5. The photovoltaic bracket of claim 1, wherein the support structure further comprises a rotating rod and a reinforcing rod, the rotating rod is rotatably connected with the upright, two ends of the rotating rod are respectively connected with the oblique beam and the lower end of the reinforcing rod, and the upper end of the reinforcing rod is hinged with the oblique beam.

6. The photovoltaic bracket of any of claims 1-5, wherein the adjustment structure comprises a drive member and two link assemblies, the upper and lower ends of each link assembly being respectively hinged to the diagonal brace and the upright, the drive member being configured to drive the two link assemblies toward or away from each other to drive the diagonal brace away from or toward the upright.

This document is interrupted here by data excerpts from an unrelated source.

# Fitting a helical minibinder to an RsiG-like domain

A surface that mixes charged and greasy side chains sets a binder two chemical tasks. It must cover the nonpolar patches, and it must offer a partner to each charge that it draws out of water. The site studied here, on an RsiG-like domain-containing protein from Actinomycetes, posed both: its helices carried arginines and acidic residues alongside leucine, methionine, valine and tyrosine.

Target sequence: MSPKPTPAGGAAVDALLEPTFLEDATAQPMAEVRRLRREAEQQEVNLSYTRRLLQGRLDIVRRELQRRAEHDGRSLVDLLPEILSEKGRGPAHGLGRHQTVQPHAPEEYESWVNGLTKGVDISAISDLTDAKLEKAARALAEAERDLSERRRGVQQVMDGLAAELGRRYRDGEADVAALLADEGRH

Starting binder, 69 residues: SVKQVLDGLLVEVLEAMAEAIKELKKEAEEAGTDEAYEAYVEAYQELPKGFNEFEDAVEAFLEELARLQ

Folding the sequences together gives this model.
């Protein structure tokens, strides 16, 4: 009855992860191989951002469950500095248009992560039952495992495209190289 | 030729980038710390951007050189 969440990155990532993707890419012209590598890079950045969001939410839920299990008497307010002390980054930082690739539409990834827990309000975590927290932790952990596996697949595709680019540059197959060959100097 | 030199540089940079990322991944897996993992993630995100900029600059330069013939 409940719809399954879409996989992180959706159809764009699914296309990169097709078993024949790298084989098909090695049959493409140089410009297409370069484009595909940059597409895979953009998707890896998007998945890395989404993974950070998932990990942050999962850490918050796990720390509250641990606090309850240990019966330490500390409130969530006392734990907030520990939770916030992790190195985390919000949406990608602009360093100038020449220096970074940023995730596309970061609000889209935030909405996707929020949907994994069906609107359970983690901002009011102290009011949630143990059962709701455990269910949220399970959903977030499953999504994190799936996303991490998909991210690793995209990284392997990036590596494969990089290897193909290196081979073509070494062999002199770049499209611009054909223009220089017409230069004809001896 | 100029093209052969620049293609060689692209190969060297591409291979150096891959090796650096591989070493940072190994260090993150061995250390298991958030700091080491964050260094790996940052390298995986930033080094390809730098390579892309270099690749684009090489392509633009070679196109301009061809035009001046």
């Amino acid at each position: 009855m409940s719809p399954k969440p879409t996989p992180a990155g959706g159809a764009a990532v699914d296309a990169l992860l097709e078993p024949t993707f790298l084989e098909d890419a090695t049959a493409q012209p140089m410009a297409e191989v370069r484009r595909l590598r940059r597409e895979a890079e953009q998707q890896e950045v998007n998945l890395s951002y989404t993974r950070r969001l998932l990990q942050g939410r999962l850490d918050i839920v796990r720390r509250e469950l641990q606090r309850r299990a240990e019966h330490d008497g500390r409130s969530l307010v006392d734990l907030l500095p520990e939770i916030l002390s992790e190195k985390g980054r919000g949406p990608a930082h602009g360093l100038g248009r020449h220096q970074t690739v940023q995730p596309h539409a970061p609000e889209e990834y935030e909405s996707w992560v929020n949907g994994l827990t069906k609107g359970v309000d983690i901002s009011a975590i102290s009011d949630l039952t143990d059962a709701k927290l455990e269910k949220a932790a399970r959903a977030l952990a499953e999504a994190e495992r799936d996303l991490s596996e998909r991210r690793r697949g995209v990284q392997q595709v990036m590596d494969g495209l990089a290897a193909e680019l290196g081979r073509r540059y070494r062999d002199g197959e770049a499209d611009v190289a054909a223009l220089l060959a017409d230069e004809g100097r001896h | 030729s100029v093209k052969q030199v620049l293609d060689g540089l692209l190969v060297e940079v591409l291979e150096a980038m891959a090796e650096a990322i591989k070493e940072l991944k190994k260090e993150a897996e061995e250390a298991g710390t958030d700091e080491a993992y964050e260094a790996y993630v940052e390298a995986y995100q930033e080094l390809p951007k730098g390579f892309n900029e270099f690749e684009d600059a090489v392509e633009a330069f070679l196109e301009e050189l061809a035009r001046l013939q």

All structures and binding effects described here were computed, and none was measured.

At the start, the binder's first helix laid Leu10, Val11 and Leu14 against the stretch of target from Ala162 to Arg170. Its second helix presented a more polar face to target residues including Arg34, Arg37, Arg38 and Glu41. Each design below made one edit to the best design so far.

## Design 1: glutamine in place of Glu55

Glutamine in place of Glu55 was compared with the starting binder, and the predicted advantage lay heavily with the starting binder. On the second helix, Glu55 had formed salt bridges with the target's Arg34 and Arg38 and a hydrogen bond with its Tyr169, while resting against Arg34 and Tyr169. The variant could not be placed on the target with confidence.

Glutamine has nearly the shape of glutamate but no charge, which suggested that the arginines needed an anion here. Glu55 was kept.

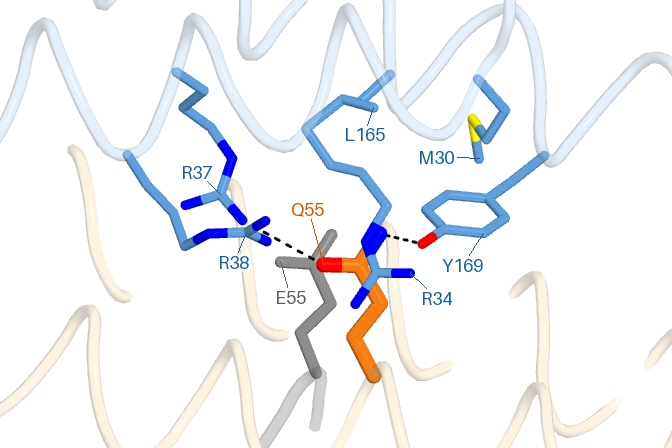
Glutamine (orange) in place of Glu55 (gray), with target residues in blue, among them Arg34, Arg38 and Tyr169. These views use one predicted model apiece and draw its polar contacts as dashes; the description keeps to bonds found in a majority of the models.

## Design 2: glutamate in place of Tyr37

7. The photovoltaic bracket of claim 6 wherein the drive member is a screw, each of the link assemblies being threadably coupled to the drive member.

8. The photovoltaic bracket of claim 7, wherein each link assembly comprises a mounting base and two connecting arms, wherein one end of each connecting arm near the screw is hinged to the mounting base, one end of each connecting arm far away from the mounting base is hinged to the upright, the other end of each connecting arm far away from the mounting base is hinged to the diagonal brace, and the screw passes through the mounting base and is in threaded connection with the mounting base.

9. The photovoltaic bracket of claim 7 wherein the adjustment structure further comprises a torque wrench coupled to the screw and configured to rotate the screw.

10. The photovoltaic bracket of any of claims 1-5 wherein the securing mechanism further comprises a foundation pile and a stiffening plate disposed on the foundation pile, the lower end of the post being connected to the foundation pile, the stiffening plate being connected to the post.